======== GIVEN DATA ========

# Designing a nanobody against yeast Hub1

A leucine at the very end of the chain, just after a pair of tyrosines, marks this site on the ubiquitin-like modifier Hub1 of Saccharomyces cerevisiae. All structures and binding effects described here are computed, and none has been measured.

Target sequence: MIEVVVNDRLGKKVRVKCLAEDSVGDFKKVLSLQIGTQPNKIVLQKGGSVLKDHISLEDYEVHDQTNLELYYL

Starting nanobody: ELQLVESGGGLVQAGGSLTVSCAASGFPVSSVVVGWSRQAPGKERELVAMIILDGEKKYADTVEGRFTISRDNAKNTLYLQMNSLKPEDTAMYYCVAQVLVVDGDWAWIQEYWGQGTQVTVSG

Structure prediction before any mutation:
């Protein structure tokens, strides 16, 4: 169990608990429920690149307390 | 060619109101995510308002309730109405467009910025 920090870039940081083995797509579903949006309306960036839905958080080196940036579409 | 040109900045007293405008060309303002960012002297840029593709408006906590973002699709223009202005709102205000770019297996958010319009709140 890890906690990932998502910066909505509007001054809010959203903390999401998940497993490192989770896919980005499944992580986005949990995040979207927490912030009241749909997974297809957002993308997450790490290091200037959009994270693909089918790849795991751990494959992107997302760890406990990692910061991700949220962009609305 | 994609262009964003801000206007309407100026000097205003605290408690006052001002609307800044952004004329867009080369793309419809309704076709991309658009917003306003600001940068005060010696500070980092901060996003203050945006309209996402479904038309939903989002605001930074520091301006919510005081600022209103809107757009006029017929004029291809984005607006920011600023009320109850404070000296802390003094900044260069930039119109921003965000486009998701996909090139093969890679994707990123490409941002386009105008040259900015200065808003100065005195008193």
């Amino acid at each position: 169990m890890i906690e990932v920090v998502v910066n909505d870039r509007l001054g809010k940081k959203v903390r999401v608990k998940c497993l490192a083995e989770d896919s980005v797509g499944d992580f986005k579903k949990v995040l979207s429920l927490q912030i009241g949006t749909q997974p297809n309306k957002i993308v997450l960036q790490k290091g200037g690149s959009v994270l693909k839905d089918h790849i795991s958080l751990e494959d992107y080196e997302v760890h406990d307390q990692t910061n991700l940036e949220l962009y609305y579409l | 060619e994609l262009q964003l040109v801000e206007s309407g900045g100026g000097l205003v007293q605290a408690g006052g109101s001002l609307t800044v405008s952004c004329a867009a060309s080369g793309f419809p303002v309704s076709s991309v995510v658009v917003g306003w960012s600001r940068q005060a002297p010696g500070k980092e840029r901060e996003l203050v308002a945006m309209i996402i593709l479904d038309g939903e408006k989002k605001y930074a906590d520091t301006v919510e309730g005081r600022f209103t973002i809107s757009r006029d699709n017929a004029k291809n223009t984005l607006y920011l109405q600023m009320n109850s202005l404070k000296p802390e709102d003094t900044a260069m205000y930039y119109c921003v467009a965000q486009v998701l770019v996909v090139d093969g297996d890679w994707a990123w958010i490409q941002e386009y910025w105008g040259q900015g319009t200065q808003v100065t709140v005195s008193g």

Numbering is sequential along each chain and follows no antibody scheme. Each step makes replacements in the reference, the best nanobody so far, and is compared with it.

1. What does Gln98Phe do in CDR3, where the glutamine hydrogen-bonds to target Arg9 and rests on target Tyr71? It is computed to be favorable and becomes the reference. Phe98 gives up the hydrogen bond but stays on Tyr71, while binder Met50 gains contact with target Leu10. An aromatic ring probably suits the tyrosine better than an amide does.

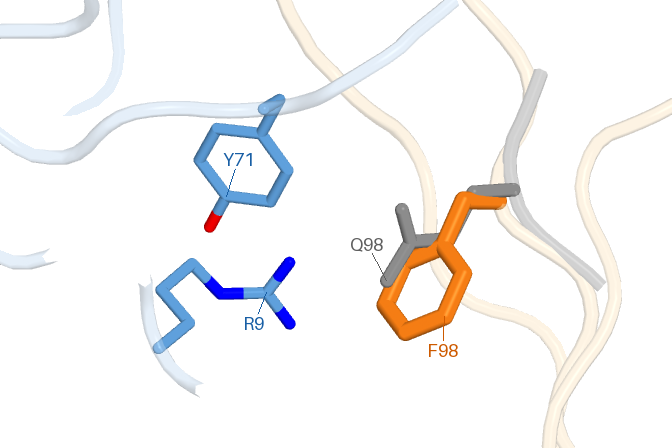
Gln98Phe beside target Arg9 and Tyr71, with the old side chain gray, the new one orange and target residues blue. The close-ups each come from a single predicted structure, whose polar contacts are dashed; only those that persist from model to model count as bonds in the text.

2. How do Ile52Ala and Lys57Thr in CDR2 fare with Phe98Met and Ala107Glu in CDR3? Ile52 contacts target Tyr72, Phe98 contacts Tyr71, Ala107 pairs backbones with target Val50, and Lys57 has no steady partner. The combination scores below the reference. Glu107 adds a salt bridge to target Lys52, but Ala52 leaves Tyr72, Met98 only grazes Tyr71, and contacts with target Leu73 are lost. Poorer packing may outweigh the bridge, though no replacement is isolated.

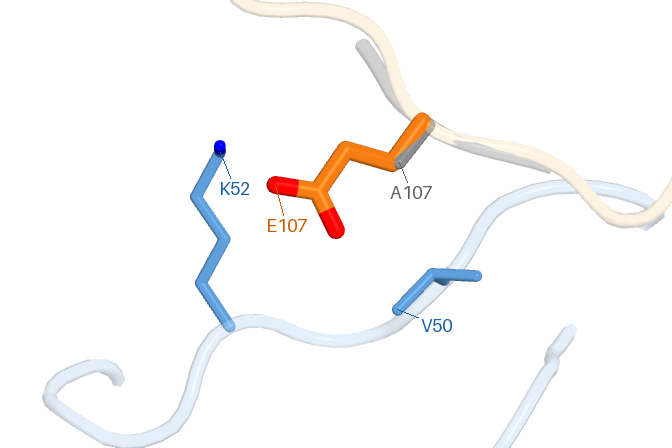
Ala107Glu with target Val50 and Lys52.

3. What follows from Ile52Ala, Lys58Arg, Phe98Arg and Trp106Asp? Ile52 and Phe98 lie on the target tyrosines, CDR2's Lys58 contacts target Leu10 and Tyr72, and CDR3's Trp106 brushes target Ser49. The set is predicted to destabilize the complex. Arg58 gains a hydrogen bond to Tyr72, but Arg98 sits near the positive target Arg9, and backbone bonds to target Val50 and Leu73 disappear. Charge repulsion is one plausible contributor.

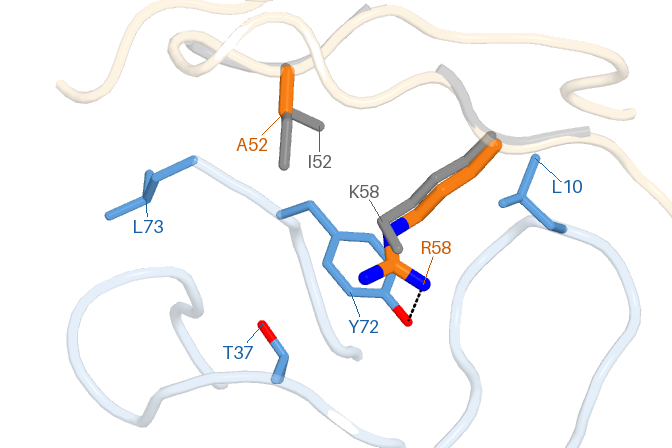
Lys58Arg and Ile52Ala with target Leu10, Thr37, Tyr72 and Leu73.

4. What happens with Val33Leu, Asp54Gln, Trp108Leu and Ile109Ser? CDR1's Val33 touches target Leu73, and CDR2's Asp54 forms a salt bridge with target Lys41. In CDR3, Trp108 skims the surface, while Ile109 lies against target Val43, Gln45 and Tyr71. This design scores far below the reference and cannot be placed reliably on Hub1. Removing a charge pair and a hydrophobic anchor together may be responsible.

========

WORK TO COMPLETE:
Go through the entries above and report every line in which the word "against" appears.

ANSWER BOX:
# Designing a nanobody against yeast Hub1
4. What happens with Val33Leu, Asp54Gln, Trp108Leu and Ile109Ser? CDR1's Val33 touches target Leu73, and CDR2's Asp54 forms a salt bridge with target Lys41. In CDR3, Trp108 skims the surface, while Ile109 lies against target Val43, Gln45 and Tyr71. This design scores far below the reference and cannot be placed reliably on Hub1. Removing a charge pair and a hydrophobic anchor together may be responsible.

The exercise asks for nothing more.